### The task
The answer must be every line of the records in which the string "current" appears.

───── Material supplied

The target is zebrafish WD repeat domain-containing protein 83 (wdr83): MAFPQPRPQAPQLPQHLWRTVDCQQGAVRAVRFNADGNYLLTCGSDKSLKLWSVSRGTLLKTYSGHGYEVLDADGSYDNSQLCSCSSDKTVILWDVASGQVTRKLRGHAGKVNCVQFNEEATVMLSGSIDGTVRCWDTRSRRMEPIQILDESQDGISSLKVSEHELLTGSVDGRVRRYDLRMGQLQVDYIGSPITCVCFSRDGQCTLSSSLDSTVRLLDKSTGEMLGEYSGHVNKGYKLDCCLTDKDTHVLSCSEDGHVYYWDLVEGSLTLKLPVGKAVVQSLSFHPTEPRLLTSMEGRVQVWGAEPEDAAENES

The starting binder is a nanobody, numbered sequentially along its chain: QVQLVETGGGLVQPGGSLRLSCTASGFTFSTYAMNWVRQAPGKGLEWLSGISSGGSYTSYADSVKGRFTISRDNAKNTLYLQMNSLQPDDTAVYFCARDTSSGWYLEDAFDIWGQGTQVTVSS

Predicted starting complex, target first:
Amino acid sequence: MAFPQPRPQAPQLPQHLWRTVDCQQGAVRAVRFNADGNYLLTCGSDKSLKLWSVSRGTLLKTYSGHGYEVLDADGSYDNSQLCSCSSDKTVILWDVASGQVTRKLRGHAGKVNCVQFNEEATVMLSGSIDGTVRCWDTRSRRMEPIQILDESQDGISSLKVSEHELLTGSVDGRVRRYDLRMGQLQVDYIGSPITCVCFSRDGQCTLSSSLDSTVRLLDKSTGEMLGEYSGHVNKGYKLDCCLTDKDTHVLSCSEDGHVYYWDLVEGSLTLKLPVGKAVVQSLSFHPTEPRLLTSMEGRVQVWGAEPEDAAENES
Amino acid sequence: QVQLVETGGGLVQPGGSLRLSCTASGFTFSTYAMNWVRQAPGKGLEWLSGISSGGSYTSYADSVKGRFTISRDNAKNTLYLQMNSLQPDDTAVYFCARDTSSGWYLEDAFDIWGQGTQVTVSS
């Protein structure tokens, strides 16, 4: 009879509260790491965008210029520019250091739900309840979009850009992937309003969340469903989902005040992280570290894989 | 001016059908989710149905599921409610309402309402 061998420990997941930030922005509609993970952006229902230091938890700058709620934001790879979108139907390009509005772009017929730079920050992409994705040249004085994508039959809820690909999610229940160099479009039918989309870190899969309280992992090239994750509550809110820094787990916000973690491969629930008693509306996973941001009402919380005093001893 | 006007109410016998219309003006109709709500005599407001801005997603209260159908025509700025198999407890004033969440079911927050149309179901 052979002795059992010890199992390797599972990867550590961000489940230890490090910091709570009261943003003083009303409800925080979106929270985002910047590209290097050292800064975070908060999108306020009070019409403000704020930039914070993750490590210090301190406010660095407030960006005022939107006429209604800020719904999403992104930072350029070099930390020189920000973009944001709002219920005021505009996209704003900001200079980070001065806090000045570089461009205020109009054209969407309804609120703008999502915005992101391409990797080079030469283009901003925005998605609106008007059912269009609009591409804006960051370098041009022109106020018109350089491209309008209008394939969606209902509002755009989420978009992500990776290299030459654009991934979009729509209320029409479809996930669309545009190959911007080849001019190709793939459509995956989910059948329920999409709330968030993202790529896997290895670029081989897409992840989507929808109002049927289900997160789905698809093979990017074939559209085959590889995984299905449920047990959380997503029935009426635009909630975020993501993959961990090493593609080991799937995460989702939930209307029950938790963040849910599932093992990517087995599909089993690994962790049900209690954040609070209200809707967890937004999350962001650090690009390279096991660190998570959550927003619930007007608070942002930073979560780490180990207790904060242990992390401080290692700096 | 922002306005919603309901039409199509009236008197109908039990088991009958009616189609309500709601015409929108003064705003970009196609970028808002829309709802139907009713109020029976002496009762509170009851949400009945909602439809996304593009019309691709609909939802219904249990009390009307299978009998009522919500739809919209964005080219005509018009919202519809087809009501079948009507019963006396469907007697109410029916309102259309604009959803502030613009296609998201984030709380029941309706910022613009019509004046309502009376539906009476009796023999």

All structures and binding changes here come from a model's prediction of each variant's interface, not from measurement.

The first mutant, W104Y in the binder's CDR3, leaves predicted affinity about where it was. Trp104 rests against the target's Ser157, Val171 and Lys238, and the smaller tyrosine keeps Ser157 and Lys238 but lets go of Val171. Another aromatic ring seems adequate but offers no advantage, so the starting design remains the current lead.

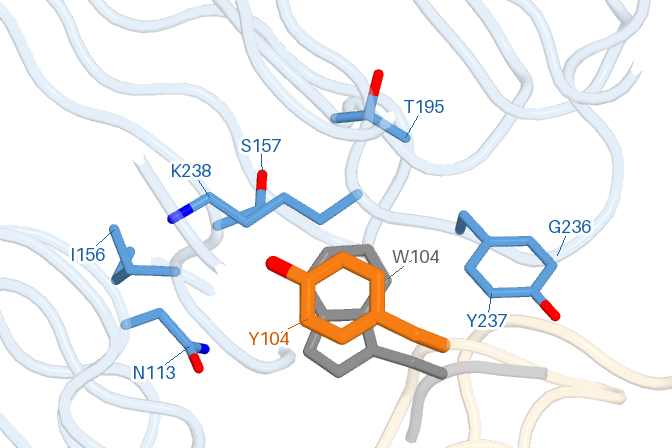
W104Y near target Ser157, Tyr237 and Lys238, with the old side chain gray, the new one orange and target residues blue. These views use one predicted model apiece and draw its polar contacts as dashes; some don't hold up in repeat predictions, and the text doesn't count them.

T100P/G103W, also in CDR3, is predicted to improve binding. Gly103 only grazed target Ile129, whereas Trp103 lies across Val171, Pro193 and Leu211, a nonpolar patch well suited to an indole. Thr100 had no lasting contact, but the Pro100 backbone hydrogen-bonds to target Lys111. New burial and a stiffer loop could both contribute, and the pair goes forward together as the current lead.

──────────

### Solution
The first mutant, W104Y in the binder's CDR3, leaves predicted affinity about where it was. Trp104 rests against the target's Ser157, Val171 and Lys238, and the smaller tyrosine keeps Ser157 and Lys238 but lets go of Val171. Another aromatic ring seems adequate but offers no advantage, so the starting design remains the current lead.
T100P/G103W, also in CDR3, is predicted to improve binding. Gly103 only grazed target Ile129, whereas Trp103 lies across Val171, Pro193 and Leu211, a nonpolar patch well suited to an indole. Thr100 had no lasting contact, but the Pro100 backbone hydrogen-bonds to target Lys111. New burial and a stiffer loop could both contribute, and the pair goes forward together as the current lead.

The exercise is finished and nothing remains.